__INSTRUCTIONS FOR THE TASK__.
Filter out all lines without the word "near" from the data below, please, and copy the rest.

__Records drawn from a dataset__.
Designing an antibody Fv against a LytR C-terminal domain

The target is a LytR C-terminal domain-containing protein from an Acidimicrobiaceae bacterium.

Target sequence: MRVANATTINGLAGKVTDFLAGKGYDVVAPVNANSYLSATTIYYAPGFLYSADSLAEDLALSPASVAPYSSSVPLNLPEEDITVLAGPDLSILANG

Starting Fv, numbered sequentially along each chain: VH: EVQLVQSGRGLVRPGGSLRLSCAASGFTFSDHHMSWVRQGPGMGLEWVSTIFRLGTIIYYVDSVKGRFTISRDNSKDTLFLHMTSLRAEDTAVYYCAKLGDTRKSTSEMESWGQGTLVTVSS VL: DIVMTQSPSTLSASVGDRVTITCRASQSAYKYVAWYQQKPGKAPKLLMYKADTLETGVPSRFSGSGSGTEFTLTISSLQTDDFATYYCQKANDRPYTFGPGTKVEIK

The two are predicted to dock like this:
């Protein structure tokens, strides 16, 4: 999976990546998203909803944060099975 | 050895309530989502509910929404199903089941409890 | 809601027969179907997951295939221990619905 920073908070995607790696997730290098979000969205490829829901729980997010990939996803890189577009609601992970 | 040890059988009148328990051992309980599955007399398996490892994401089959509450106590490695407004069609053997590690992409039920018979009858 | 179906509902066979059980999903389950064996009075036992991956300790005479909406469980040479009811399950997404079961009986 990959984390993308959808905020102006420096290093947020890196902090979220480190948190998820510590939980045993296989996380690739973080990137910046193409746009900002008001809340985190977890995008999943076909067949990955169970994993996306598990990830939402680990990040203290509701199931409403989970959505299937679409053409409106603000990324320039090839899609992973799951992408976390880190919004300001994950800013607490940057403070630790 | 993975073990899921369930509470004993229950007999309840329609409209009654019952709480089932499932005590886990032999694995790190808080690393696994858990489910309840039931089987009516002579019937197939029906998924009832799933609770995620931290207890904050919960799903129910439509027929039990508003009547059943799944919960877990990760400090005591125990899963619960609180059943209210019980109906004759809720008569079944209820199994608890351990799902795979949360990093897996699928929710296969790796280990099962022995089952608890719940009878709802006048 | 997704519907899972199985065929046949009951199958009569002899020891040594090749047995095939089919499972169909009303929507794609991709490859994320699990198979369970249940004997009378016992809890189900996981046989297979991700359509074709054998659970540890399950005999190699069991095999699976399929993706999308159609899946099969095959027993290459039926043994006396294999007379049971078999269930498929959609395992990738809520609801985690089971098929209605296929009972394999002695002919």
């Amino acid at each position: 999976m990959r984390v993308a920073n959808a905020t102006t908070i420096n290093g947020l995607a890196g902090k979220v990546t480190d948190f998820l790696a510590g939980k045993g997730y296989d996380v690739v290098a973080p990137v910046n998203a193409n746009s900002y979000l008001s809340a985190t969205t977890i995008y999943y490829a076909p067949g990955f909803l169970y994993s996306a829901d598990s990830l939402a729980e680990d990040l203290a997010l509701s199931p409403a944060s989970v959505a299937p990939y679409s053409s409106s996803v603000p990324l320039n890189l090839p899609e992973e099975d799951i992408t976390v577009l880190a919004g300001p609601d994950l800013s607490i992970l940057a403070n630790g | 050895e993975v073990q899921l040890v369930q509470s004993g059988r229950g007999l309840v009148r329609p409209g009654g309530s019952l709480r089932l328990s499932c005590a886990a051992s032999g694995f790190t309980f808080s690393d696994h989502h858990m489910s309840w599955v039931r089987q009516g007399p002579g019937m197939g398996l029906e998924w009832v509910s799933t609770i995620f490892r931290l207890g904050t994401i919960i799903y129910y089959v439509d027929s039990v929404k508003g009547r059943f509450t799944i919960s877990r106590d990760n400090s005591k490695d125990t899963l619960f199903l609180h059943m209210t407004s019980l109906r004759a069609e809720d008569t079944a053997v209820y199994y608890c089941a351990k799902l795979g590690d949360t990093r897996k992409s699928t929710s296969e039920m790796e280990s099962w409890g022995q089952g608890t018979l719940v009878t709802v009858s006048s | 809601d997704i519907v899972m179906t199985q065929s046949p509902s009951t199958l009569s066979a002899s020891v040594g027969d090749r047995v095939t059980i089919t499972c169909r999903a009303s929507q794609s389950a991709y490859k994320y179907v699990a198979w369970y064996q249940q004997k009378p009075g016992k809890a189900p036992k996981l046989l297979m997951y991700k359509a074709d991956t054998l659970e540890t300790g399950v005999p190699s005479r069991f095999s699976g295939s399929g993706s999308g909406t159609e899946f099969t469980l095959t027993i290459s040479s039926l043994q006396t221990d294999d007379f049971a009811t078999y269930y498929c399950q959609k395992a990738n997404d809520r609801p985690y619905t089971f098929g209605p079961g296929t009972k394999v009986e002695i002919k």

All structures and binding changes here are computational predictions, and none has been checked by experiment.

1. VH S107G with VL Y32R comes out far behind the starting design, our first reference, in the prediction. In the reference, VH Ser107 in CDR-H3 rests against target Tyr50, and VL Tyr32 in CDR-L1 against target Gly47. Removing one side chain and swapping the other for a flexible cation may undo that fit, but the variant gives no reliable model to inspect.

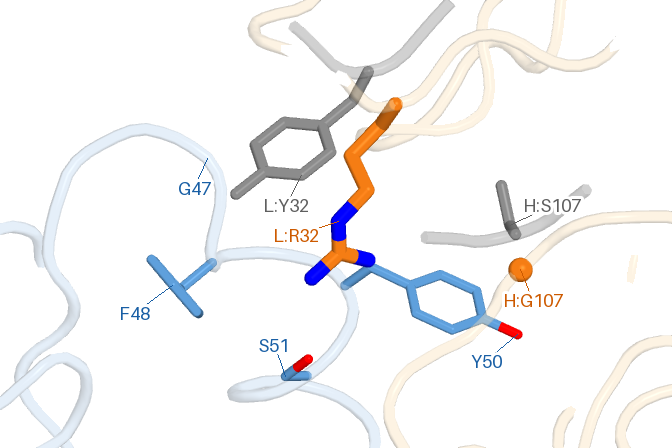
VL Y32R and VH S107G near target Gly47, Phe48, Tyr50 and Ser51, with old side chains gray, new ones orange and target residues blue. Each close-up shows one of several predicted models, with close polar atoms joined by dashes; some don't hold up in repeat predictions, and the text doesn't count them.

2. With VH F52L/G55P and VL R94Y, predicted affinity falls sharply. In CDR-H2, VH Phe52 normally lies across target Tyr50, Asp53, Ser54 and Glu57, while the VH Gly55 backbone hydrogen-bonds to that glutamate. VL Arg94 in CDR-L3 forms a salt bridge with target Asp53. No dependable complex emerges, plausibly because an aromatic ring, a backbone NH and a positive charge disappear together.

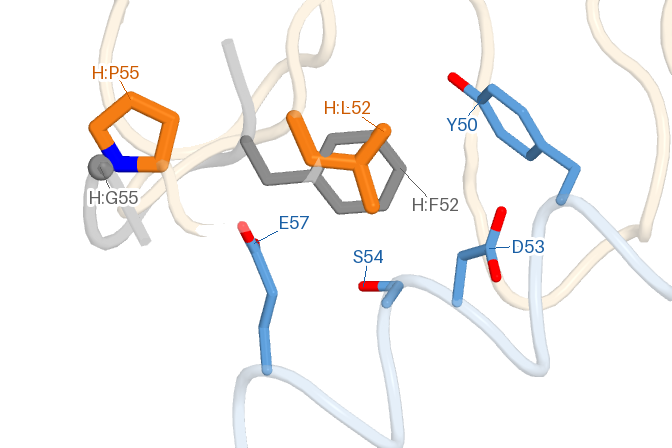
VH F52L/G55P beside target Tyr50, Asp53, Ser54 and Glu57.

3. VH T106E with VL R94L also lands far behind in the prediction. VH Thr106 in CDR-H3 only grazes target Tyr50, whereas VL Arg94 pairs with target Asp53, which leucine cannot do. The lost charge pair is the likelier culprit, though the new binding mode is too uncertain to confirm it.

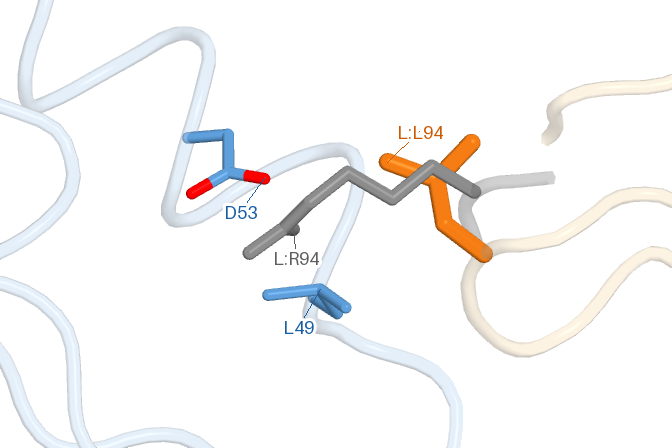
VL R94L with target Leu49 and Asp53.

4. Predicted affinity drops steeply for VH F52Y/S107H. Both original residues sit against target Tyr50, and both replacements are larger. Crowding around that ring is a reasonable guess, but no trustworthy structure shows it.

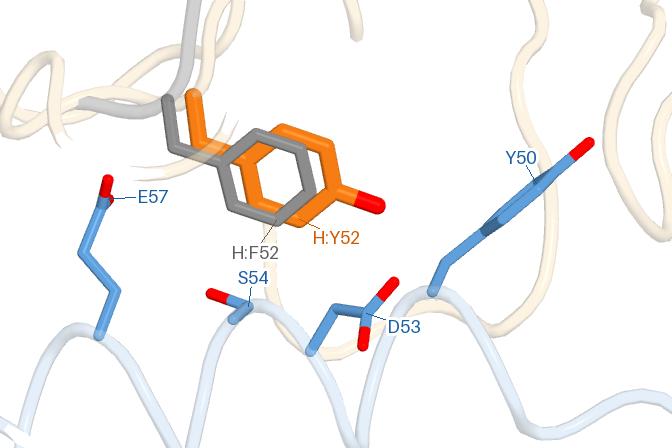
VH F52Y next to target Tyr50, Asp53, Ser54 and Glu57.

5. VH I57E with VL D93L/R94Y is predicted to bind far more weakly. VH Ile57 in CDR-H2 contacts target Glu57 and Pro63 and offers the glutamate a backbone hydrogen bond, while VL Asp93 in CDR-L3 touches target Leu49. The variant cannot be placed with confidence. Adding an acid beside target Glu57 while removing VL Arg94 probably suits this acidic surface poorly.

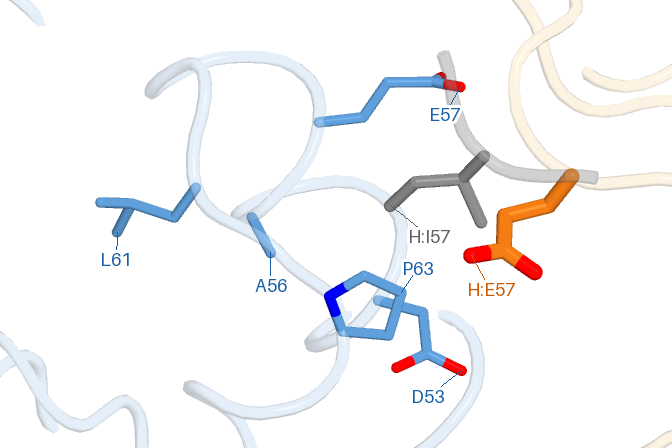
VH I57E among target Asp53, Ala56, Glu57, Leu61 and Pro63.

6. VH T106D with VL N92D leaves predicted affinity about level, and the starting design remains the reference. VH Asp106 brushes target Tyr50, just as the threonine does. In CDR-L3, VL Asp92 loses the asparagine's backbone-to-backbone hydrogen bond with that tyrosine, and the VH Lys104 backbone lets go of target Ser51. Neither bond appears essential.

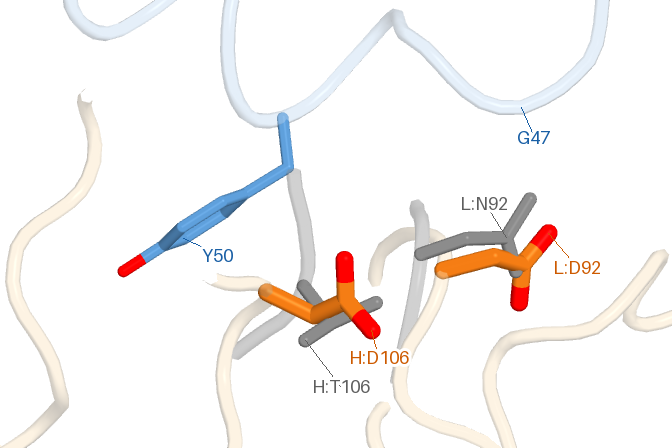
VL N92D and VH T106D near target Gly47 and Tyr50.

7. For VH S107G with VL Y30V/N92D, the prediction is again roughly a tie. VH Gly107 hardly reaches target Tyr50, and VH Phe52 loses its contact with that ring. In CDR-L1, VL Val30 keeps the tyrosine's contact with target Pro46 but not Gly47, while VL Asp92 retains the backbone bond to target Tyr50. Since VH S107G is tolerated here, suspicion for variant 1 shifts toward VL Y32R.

__EXERCISE RESPONSE__.
VL Y32R and VH S107G near target Gly47, Phe48, Tyr50 and Ser51, with old side chains gray, new ones orange and target residues blue. Each close-up shows one of several predicted models, with close polar atoms joined by dashes; some don't hold up in repeat predictions, and the text doesn't count them.
VL N92D and VH T106D near target Gly47 and Tyr50.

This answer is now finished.